Un año más, el cielo y la noche de Alcobendas se prepara para uno de los espectáculos astronómicos más esperados del verano: la lluvia de estrellas de las Perseidas, popularmente conocida como las ‘Lágrimas de San Lorenzo’. Este fenómeno, que cautiva a astrónomos y aficionados por igual, surcará la bóveda celeste entre el 11 y el 15 de agosto, alcanzando su pico de actividad en las madrugadas del 12 y 13 de este mes.
Para muchos, la llegada de las Perseidas es una tradición que invita al encuentro. Familias y amigos se reúnen en las zonas rurales de España, alejados del bullicio y la contaminación lumínica de las ciudades. La ocasión se presta para disfrutar de la fresca brisa de la noche y compartir un momento juntos, inmersos en la magia de este evento natural. Es en la España vaciada, donde los cielos oscuros se convierten en el mejor telón de fondo, donde esta tradición arraiga con mayor fuerza, llenando los pueblos de vida durante estos días de verano, a menudo vísperas de festivos.
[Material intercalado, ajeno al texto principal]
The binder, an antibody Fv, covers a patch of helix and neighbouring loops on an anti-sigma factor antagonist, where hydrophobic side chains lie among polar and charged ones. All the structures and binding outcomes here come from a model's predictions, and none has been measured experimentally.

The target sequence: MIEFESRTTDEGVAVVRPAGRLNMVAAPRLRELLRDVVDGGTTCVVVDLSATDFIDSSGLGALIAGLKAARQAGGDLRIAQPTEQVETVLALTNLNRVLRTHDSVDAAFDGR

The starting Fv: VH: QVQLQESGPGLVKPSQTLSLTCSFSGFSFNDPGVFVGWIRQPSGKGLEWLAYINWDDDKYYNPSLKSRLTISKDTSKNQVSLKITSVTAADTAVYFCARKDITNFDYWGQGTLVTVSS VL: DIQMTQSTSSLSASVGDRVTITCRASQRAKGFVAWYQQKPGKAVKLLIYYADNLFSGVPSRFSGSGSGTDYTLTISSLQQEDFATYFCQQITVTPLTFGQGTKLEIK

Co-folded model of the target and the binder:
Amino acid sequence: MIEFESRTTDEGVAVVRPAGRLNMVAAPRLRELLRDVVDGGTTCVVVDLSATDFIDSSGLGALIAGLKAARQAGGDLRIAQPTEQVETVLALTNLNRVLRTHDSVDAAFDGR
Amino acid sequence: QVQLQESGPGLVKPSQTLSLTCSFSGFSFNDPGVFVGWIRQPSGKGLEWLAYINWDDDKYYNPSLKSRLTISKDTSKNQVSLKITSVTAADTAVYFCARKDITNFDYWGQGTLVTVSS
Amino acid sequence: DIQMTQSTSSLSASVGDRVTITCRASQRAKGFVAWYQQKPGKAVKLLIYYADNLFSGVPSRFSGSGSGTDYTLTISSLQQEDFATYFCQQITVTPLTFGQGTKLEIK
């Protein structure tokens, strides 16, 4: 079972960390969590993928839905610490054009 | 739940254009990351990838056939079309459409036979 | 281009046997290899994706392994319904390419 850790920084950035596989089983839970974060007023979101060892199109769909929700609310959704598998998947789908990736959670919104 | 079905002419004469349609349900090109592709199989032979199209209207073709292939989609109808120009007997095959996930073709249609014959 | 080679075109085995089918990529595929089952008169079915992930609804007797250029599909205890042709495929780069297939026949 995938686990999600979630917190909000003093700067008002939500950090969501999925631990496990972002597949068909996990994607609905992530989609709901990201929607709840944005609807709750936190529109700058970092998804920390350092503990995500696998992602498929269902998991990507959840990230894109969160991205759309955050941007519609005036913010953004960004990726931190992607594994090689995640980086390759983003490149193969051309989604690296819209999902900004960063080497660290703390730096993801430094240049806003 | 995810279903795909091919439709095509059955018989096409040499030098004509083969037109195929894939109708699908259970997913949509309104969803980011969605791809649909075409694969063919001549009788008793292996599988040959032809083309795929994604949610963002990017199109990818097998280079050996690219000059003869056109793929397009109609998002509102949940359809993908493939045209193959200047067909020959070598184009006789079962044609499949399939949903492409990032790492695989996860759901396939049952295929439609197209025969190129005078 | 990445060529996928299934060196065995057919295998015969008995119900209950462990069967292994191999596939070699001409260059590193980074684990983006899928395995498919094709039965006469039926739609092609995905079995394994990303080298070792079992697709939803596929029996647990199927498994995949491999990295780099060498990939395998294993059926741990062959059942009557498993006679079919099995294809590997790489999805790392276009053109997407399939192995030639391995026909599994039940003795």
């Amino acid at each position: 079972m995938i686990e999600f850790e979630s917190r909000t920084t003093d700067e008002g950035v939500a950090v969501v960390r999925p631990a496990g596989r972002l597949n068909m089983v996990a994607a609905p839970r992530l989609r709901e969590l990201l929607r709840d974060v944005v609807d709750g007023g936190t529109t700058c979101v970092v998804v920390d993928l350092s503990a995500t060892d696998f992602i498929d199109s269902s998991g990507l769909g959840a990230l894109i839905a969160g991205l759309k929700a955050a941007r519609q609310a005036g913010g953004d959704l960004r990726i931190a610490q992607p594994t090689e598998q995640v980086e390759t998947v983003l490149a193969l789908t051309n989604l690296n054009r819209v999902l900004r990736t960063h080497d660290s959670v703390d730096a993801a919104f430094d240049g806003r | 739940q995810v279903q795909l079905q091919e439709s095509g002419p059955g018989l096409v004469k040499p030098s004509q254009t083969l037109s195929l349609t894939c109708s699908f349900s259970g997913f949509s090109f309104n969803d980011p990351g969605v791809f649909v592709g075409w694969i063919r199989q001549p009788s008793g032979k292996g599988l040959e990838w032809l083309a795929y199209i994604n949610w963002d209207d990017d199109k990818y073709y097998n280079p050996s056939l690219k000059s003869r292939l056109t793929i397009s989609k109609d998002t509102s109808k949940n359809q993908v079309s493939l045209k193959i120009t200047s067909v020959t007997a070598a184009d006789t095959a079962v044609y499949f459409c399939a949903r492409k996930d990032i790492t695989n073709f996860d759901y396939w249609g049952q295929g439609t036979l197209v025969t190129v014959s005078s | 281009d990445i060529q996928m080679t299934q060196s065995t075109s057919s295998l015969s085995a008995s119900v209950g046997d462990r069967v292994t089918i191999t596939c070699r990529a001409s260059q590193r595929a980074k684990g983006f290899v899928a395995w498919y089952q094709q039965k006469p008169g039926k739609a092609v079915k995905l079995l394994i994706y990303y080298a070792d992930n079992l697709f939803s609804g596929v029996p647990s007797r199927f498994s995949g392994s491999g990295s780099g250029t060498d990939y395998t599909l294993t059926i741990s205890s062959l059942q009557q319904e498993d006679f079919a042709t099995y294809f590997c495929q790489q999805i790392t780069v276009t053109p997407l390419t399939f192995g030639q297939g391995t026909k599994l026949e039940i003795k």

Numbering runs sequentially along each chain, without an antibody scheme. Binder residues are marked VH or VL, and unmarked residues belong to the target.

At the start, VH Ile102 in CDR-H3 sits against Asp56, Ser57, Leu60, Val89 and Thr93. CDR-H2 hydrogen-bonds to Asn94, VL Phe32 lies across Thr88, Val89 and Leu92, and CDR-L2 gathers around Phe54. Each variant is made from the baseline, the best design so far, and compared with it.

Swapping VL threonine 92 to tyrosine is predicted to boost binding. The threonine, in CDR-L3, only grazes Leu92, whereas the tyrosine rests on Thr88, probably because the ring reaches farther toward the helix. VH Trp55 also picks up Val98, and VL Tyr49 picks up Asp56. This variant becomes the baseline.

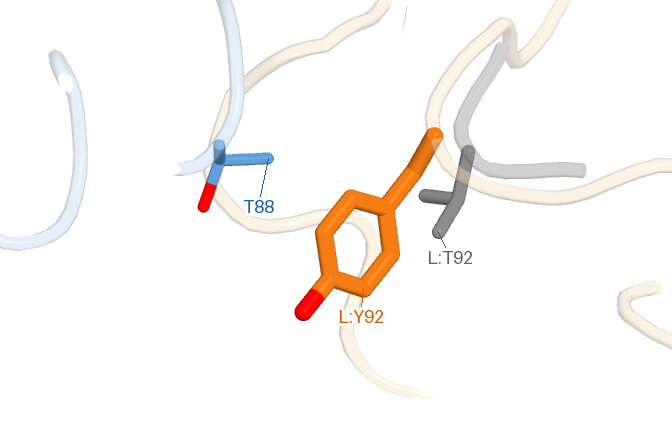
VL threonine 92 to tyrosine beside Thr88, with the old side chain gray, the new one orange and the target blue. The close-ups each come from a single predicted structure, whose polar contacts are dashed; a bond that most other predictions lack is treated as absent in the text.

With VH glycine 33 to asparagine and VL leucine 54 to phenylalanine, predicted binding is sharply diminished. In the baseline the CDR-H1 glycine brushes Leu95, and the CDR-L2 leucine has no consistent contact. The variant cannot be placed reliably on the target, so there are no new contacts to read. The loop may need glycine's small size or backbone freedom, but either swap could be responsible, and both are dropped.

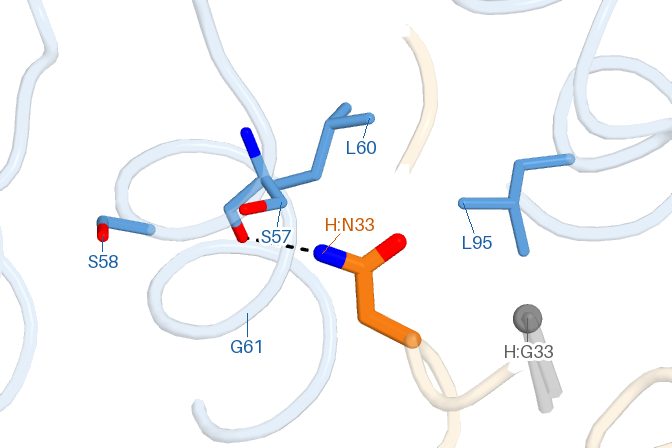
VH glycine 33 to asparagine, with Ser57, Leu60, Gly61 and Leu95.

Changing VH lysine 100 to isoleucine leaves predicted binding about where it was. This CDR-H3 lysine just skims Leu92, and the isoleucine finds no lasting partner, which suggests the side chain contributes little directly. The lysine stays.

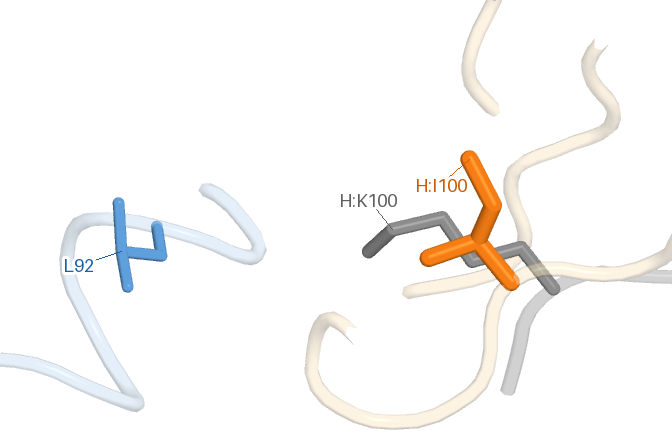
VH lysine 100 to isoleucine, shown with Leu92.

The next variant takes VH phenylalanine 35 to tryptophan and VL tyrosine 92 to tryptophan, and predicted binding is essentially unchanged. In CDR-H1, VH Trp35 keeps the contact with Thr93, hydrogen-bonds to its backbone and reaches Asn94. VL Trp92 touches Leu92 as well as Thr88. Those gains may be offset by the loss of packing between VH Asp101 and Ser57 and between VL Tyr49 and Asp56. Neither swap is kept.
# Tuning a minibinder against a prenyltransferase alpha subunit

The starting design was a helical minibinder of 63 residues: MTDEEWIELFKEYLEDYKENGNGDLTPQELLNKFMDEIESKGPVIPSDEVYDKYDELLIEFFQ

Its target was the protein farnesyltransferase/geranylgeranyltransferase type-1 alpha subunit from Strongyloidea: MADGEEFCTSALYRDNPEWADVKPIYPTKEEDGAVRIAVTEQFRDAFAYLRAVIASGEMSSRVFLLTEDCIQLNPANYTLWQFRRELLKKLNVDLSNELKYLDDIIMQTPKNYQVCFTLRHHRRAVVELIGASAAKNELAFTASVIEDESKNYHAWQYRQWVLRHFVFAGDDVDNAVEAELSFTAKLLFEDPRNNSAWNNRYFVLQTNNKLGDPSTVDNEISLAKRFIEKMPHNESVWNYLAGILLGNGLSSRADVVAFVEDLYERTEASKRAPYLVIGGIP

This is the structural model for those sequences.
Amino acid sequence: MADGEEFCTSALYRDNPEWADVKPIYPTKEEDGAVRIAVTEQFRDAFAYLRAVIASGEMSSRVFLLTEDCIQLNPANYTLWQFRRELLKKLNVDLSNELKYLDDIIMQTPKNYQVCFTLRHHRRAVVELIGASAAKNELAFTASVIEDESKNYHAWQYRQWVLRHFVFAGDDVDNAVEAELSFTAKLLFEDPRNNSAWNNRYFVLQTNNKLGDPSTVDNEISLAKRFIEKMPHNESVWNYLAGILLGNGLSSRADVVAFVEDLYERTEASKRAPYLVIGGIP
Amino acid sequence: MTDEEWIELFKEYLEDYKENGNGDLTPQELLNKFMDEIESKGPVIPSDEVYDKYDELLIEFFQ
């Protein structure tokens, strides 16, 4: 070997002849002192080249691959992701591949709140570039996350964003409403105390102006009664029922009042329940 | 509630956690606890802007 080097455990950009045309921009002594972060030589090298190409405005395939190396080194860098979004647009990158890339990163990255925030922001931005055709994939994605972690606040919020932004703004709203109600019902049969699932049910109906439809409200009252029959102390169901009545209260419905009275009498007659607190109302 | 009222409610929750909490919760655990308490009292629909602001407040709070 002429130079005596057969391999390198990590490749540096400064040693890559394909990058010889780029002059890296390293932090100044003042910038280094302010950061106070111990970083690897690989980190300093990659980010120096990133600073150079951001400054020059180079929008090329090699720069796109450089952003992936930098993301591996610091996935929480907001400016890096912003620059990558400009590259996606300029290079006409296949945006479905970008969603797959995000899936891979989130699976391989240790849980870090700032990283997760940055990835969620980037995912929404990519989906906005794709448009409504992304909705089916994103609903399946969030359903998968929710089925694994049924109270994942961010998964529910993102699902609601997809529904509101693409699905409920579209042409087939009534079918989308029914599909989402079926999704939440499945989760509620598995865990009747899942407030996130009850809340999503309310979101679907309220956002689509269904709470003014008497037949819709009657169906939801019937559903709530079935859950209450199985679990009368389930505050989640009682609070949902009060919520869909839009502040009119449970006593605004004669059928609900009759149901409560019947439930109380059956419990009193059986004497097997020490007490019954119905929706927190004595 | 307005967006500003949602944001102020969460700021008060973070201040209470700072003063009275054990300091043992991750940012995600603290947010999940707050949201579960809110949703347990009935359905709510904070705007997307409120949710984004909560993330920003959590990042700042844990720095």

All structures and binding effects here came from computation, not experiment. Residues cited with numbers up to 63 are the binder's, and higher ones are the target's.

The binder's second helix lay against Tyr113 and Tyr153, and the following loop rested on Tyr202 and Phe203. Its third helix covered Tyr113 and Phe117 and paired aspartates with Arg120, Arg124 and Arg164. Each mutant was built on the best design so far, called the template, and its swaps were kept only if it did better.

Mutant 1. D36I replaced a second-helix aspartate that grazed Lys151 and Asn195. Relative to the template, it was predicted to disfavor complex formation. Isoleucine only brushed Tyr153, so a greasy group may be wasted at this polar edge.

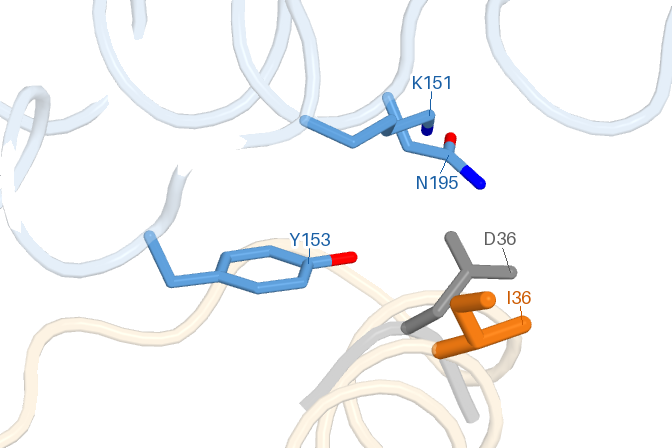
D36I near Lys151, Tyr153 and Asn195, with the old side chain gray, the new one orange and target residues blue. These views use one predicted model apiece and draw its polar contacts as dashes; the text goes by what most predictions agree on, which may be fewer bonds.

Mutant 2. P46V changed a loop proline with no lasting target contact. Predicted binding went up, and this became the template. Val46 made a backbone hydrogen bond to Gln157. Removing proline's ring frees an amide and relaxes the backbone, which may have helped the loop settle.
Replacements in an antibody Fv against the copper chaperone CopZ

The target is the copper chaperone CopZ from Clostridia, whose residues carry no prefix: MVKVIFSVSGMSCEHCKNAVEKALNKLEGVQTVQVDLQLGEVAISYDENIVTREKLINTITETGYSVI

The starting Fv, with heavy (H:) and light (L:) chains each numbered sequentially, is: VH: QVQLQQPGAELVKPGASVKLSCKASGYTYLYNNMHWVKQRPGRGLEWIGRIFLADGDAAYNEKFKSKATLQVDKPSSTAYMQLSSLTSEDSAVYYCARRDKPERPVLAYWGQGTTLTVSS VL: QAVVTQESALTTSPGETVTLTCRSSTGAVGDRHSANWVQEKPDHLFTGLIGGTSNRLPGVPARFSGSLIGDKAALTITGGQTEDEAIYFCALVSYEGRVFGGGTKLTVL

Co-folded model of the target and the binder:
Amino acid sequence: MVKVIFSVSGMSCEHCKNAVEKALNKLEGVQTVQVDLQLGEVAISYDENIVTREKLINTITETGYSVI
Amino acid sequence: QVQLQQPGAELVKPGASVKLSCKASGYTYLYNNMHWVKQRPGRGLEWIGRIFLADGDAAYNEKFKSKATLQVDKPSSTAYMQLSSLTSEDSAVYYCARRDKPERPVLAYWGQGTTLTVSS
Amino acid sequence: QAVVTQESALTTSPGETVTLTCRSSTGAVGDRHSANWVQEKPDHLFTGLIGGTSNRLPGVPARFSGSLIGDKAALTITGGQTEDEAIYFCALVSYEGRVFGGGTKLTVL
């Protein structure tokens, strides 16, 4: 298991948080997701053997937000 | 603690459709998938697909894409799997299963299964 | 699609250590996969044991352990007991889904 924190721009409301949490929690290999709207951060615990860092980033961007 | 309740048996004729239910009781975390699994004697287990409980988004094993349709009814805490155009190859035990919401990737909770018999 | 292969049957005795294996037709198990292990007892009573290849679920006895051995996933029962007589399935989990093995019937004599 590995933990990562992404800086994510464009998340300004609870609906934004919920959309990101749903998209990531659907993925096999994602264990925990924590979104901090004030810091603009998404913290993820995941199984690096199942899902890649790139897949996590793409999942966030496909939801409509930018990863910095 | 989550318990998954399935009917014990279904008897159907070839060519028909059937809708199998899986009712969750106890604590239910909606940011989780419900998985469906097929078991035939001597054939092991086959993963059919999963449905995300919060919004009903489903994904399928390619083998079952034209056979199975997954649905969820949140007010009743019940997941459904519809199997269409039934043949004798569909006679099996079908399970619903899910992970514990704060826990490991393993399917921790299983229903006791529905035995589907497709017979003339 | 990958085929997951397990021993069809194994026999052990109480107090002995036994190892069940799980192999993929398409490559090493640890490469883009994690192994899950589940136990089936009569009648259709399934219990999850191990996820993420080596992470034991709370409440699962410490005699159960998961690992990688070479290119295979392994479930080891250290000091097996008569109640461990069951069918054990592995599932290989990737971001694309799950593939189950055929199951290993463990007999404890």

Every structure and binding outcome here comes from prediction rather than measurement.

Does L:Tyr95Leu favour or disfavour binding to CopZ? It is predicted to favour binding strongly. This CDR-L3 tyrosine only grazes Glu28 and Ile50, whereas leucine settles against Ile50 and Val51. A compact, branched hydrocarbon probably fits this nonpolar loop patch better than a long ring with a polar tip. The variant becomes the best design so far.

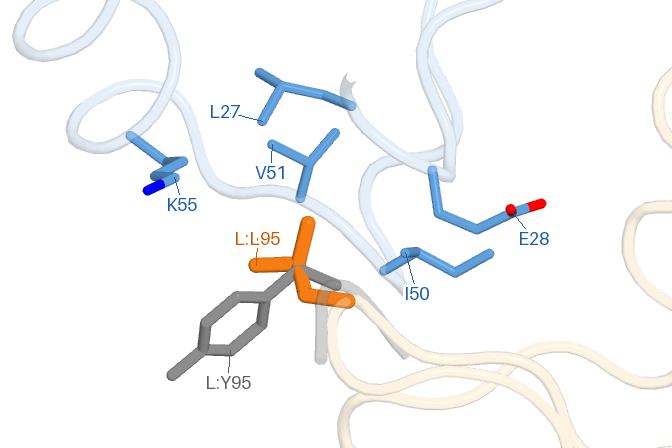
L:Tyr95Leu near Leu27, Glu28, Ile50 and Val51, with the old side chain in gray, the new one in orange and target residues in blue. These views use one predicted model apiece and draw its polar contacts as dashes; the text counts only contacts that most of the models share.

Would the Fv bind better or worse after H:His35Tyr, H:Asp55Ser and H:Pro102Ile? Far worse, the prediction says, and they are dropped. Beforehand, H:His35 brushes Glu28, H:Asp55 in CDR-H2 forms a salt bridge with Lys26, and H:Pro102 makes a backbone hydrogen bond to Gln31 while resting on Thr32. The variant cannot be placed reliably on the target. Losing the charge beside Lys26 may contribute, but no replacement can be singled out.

Sin embargo, para los que residen en zonas como Alcobendas y su entorno esta experiencia es diferente. La intensa iluminación artificial de las ciudades dificulta la observación, obligando a los entusiastas a buscar rincones que ofrezcan una ventana al firmamento. En el caso de Alcobendas y sus alrededores, aunque la visibilidad no es comparable a la de un entorno rural, existen algunas opciones para quienes no pueden desplazarse lejos.

ENCLAVES RECOMENDADOS PARA LA OBSERVACIÓN EN ALCOBENDAS Y SU ENTORNO
Si las circunstancias te mantienen en el entorno urbano, no todo está perdido. Con un poco de planificación, es posible encontrar puntos desde donde vislumbrar las estrellas fugaces sin necesidad de emprender un largo viaje.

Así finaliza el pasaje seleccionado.